Problem to solve:
From the data that follows, print exactly the lines starting at the one containing "Methionine in place of Trp14 and" and ending at the one containing "Alanine in place of Ile39 and"; include both of them and nothing more.

Saved data entries:
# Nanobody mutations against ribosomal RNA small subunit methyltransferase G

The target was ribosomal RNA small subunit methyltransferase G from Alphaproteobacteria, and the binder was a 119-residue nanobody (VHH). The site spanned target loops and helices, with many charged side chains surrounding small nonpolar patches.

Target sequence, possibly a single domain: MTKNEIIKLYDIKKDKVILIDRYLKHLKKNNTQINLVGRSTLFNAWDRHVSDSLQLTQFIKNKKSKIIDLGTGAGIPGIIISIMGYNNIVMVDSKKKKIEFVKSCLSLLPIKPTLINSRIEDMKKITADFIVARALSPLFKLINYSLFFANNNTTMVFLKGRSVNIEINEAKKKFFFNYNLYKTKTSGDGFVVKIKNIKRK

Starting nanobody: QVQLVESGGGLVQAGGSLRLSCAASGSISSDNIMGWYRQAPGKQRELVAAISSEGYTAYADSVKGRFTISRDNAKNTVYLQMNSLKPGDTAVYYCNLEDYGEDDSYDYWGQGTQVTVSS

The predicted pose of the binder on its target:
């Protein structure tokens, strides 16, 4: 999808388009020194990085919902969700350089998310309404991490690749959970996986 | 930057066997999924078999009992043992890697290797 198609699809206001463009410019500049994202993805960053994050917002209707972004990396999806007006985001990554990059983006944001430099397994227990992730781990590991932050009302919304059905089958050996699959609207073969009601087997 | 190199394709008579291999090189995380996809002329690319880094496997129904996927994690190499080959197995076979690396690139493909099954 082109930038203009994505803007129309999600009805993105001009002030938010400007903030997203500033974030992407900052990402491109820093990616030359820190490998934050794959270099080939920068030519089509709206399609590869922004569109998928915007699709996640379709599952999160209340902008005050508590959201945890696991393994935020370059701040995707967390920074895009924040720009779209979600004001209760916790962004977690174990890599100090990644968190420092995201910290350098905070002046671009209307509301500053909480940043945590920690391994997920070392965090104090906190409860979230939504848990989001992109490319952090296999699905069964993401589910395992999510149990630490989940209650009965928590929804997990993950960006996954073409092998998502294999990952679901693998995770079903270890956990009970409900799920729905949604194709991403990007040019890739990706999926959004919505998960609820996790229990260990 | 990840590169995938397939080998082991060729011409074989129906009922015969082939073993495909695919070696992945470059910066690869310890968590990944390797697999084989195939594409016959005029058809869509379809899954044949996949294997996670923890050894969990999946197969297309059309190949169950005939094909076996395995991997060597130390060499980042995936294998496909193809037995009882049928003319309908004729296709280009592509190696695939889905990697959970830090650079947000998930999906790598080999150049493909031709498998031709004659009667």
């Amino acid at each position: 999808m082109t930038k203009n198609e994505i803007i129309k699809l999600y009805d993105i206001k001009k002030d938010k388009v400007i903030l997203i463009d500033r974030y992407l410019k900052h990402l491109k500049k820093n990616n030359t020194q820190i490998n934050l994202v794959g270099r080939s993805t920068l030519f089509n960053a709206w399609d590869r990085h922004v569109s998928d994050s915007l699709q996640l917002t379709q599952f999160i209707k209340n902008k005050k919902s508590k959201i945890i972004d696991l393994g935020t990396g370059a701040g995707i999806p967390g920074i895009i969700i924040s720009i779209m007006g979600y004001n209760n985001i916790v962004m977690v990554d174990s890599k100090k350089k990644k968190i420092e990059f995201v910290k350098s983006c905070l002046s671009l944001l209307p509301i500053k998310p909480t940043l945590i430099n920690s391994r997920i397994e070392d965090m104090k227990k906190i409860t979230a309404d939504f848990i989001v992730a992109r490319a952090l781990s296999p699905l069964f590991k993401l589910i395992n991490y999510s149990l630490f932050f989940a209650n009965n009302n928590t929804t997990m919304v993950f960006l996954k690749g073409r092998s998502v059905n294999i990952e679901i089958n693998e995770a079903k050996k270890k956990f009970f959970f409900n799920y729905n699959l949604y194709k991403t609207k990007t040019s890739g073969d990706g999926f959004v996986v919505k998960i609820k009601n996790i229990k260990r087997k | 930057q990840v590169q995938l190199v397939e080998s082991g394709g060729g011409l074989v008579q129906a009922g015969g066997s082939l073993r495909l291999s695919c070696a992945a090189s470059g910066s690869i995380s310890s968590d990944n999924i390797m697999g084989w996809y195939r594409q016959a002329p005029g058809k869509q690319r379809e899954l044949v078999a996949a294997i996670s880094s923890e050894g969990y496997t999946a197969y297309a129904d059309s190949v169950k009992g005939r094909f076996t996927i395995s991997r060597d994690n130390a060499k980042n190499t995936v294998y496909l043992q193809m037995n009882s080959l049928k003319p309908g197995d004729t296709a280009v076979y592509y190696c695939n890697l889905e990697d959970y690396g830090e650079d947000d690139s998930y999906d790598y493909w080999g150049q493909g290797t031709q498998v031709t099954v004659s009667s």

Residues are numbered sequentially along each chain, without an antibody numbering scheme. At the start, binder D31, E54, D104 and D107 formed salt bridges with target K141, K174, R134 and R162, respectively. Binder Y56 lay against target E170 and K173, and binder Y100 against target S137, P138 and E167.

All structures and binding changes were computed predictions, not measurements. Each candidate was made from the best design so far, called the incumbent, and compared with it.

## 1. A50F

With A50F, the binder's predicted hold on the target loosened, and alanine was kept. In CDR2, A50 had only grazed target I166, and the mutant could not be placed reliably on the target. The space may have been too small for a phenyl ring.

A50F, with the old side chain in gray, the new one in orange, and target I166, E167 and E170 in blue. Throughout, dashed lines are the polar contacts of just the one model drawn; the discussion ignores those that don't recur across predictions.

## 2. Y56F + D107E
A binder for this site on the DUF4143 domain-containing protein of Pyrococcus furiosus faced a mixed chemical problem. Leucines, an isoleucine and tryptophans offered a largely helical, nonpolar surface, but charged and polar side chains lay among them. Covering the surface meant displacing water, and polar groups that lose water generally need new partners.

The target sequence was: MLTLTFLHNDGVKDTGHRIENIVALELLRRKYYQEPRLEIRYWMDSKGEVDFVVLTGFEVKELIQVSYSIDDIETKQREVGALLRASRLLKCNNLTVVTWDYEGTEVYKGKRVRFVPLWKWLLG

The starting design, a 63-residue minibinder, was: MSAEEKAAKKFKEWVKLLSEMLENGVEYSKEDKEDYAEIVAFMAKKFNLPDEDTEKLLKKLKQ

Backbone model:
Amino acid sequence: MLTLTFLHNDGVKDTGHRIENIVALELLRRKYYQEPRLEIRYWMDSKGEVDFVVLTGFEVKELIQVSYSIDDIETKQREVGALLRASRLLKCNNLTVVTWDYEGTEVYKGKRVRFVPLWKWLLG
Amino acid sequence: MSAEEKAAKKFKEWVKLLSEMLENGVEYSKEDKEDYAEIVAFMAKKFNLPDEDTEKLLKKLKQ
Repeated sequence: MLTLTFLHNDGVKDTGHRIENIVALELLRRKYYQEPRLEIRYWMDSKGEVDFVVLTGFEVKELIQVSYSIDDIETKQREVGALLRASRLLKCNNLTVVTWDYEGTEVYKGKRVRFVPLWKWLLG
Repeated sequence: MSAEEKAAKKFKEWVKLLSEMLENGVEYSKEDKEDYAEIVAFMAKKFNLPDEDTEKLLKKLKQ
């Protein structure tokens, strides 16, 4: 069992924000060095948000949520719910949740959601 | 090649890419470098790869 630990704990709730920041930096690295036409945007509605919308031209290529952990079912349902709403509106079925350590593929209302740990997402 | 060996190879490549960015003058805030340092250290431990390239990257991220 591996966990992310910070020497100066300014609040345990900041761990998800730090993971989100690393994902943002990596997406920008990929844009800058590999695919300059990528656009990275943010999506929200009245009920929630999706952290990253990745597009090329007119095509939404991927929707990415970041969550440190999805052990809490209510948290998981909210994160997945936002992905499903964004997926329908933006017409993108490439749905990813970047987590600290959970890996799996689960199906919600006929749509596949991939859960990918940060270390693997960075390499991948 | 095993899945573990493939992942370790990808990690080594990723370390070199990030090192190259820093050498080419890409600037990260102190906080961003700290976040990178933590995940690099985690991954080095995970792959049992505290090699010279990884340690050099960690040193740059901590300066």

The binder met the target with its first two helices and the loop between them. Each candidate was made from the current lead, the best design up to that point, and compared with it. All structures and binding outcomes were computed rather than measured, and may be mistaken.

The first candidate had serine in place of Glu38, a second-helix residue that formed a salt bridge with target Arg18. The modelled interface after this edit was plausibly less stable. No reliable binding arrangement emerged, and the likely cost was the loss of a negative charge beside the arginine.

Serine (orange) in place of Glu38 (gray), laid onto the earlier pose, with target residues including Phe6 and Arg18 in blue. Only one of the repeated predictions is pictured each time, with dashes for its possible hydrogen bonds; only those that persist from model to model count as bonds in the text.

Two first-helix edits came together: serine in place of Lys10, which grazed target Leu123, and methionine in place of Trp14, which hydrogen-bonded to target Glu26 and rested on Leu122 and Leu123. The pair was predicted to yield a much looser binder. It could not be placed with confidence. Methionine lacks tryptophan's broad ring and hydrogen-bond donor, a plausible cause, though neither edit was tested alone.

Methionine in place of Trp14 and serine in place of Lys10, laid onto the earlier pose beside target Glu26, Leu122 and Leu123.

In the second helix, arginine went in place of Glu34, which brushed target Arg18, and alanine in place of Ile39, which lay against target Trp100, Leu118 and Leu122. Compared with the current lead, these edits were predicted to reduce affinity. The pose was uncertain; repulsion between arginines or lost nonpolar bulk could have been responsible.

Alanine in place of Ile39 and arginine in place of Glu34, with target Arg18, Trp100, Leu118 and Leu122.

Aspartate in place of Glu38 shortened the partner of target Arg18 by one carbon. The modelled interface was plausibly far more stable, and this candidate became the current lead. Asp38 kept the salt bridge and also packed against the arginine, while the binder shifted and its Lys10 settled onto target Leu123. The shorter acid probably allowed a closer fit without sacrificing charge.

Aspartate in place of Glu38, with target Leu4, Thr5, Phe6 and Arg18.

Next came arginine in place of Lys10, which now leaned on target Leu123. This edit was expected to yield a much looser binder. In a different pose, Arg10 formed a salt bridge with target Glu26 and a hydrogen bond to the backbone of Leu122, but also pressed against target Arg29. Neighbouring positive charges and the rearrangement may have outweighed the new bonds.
---
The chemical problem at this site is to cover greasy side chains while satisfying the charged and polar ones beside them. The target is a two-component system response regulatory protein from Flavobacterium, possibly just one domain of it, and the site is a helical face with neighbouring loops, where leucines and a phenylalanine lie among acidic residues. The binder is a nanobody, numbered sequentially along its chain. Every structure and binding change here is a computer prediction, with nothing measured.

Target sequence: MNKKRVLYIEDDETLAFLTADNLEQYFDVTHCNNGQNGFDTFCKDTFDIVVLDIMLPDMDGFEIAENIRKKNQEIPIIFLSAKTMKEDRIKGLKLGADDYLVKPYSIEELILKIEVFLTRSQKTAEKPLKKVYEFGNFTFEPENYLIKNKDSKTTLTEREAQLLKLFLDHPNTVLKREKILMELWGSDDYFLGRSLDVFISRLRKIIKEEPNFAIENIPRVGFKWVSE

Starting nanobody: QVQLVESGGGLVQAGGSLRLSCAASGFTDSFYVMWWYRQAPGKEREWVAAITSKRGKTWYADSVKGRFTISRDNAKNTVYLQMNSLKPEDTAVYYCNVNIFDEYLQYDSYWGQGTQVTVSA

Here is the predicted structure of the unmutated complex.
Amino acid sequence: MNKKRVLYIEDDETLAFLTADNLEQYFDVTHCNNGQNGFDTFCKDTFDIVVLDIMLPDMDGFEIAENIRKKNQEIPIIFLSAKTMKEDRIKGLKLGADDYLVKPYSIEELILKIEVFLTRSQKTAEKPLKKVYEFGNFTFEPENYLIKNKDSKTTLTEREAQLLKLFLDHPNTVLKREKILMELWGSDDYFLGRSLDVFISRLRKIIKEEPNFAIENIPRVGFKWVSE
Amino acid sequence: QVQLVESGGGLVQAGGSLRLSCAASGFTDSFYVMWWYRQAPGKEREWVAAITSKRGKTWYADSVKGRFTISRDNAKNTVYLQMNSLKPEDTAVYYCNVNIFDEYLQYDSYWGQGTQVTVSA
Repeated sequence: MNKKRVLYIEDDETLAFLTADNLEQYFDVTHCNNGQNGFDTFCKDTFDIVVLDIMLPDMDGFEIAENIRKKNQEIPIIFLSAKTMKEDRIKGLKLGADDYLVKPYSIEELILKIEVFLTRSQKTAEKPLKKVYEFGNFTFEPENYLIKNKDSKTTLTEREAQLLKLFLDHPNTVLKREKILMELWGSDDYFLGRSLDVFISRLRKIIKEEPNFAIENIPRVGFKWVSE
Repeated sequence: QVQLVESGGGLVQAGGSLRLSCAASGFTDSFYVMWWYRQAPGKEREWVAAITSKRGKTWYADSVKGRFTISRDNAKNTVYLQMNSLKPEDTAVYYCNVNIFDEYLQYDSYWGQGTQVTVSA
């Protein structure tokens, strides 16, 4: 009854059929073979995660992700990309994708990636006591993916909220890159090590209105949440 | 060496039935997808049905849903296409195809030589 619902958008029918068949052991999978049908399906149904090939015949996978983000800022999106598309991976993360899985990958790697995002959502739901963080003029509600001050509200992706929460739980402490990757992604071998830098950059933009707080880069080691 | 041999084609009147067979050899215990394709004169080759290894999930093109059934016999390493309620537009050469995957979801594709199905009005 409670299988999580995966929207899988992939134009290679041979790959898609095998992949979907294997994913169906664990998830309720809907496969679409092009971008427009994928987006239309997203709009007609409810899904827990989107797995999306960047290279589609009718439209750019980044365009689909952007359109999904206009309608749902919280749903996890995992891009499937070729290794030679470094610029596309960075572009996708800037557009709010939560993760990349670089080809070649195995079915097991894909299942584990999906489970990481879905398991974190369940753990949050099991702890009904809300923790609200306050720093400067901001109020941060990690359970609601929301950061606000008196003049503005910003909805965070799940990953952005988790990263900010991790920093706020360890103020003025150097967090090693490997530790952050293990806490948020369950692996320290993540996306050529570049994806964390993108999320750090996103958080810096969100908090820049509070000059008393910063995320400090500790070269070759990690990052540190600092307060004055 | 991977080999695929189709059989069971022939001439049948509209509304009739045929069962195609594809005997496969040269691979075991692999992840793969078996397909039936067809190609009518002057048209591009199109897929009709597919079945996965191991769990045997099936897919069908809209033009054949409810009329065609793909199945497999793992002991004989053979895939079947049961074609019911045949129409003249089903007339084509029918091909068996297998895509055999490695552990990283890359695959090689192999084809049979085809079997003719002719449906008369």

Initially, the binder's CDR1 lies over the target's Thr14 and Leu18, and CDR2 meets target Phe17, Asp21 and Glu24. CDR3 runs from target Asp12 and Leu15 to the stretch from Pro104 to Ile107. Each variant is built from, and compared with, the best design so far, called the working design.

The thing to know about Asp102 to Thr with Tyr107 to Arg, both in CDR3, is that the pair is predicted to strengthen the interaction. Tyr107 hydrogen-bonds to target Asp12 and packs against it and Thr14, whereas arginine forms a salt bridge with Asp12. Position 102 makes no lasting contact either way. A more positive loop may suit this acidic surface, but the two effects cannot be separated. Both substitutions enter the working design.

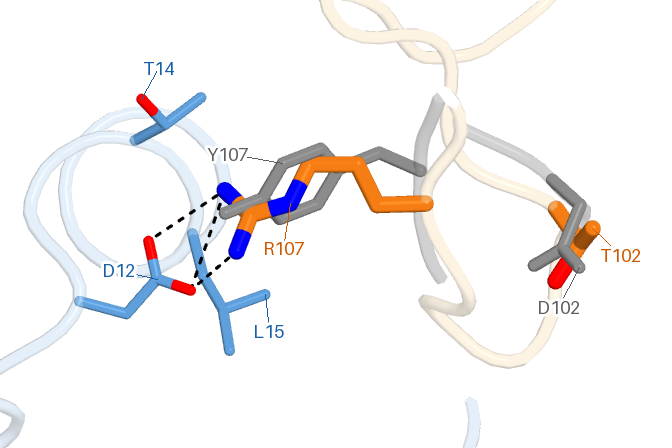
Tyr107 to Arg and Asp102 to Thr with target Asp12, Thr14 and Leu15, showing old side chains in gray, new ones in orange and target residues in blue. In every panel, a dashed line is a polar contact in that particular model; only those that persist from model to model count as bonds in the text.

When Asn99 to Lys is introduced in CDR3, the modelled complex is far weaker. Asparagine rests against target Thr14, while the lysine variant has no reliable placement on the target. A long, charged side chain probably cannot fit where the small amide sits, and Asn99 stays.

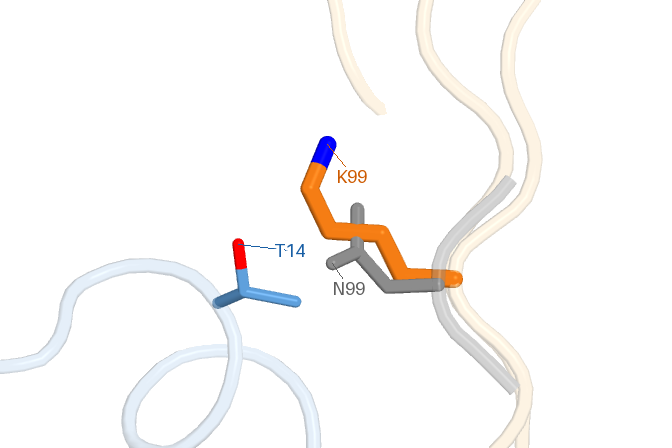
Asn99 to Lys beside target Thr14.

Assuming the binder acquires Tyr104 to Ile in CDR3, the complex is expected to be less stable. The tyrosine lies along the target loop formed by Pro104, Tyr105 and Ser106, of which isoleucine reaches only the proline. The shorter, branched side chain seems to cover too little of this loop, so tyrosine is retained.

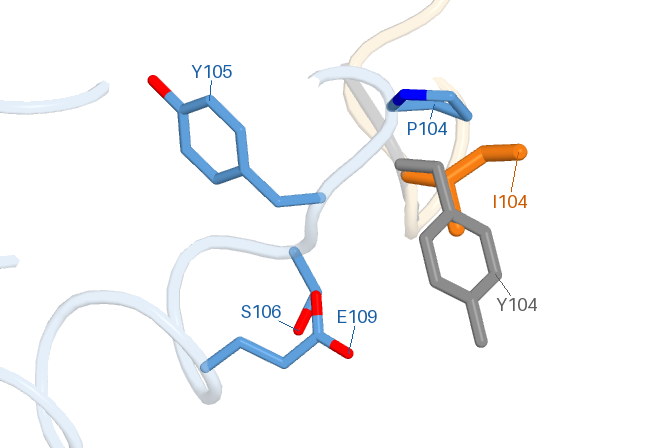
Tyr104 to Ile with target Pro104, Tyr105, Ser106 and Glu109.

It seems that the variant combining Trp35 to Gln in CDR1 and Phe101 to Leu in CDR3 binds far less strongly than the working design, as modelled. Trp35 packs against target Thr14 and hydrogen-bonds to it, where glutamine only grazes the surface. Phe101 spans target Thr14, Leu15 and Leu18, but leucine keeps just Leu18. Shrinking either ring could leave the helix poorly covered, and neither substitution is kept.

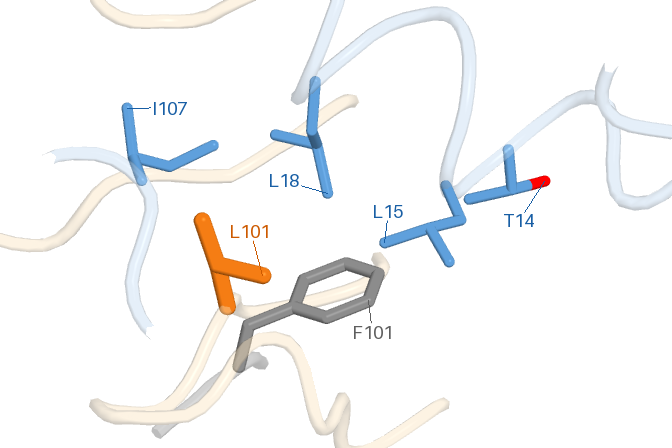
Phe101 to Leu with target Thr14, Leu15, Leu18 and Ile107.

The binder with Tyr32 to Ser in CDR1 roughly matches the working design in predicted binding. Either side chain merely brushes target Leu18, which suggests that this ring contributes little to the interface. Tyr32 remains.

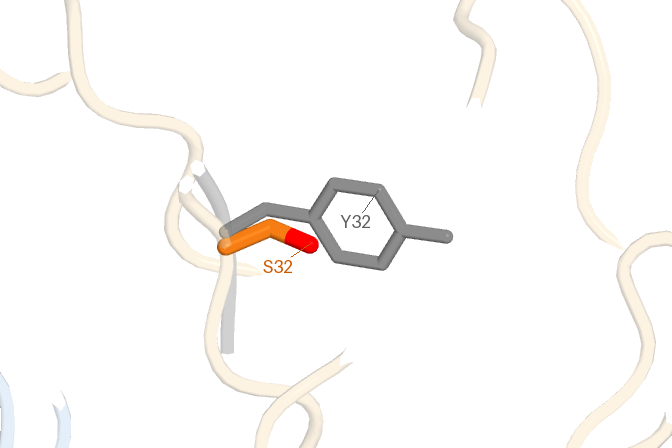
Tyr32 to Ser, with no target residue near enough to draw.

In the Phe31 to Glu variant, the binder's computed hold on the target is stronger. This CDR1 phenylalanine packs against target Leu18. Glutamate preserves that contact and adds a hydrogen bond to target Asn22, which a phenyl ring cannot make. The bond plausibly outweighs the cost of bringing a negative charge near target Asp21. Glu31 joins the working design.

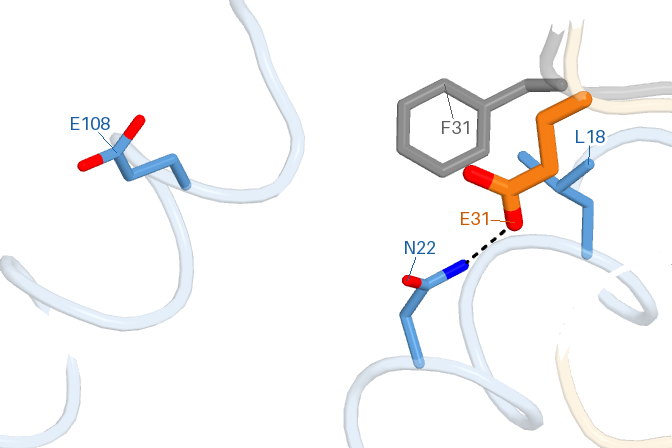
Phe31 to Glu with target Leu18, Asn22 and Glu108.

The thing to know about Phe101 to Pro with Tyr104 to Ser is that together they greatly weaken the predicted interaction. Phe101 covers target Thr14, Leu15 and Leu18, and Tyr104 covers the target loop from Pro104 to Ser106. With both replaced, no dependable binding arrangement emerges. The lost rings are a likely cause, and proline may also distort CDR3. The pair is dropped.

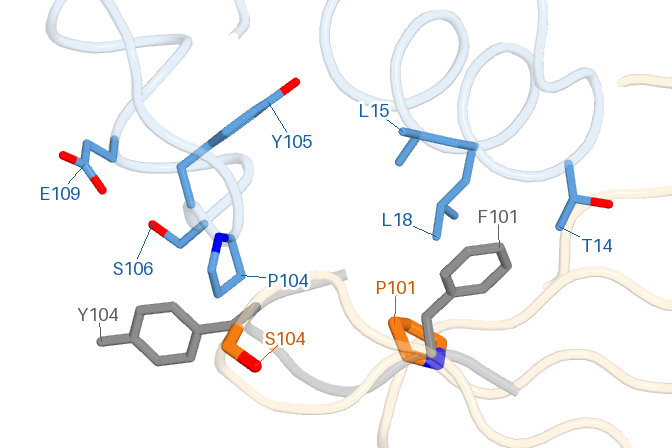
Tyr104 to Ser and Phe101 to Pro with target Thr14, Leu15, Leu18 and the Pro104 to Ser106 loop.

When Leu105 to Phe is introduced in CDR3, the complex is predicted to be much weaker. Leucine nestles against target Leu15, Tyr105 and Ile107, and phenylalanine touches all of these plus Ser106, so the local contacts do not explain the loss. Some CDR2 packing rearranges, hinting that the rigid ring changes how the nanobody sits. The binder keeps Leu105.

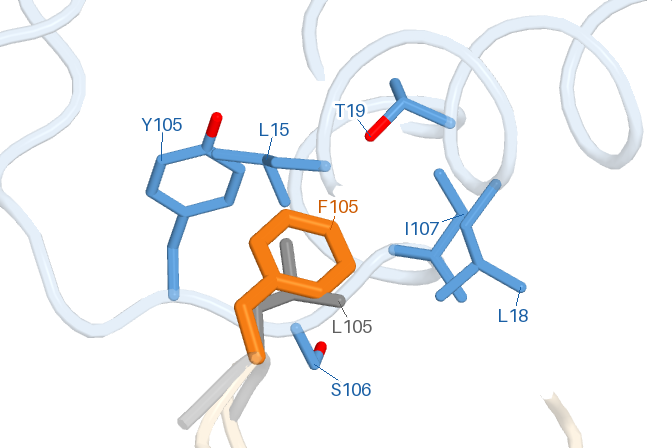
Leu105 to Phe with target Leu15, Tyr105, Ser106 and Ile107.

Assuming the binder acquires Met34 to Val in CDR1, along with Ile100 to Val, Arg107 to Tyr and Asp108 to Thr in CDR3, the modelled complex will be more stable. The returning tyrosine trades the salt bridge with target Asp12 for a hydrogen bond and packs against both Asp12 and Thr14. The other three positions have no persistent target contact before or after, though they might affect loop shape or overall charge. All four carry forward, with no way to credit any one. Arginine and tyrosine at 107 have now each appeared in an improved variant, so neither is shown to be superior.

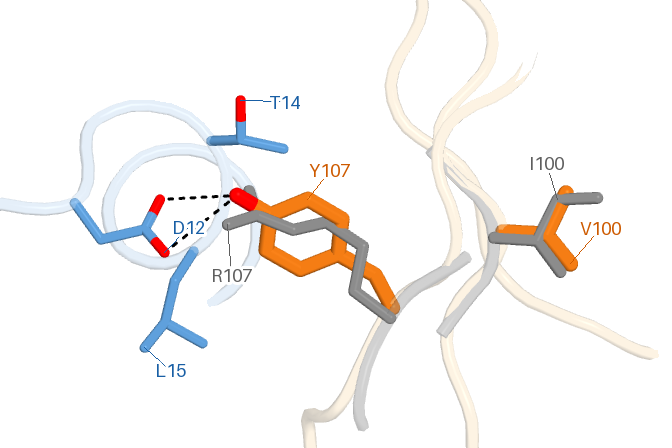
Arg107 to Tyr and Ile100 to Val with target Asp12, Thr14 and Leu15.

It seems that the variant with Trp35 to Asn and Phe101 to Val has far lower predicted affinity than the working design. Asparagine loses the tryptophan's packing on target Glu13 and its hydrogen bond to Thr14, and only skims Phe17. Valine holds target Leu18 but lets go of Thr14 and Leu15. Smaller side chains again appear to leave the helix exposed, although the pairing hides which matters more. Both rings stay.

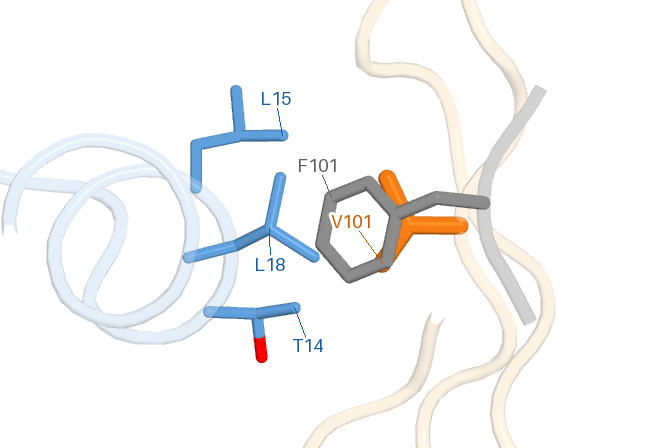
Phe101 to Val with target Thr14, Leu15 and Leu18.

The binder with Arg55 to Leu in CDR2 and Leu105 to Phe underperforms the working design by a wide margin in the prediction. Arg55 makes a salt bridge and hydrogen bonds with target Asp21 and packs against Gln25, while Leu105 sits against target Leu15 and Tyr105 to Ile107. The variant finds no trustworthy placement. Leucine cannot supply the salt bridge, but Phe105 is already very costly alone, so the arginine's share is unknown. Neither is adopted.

Worked solution:
Methionine in place of Trp14 and serine in place of Lys10, laid onto the earlier pose beside target Glu26, Leu122 and Leu123.

In the second helix, arginine went in place of Glu34, which brushed target Arg18, and alanine in place of Ile39, which lay against target Trp100, Leu118 and Leu122. Compared with the current lead, these edits were predicted to reduce affinity. The pose was uncertain; repulsion between arginines or lost nonpolar bulk could have been responsible.

Alanine in place of Ile39 and arginine in place of Glu34, with target Arg18, Trp100, Leu118 and Leu122.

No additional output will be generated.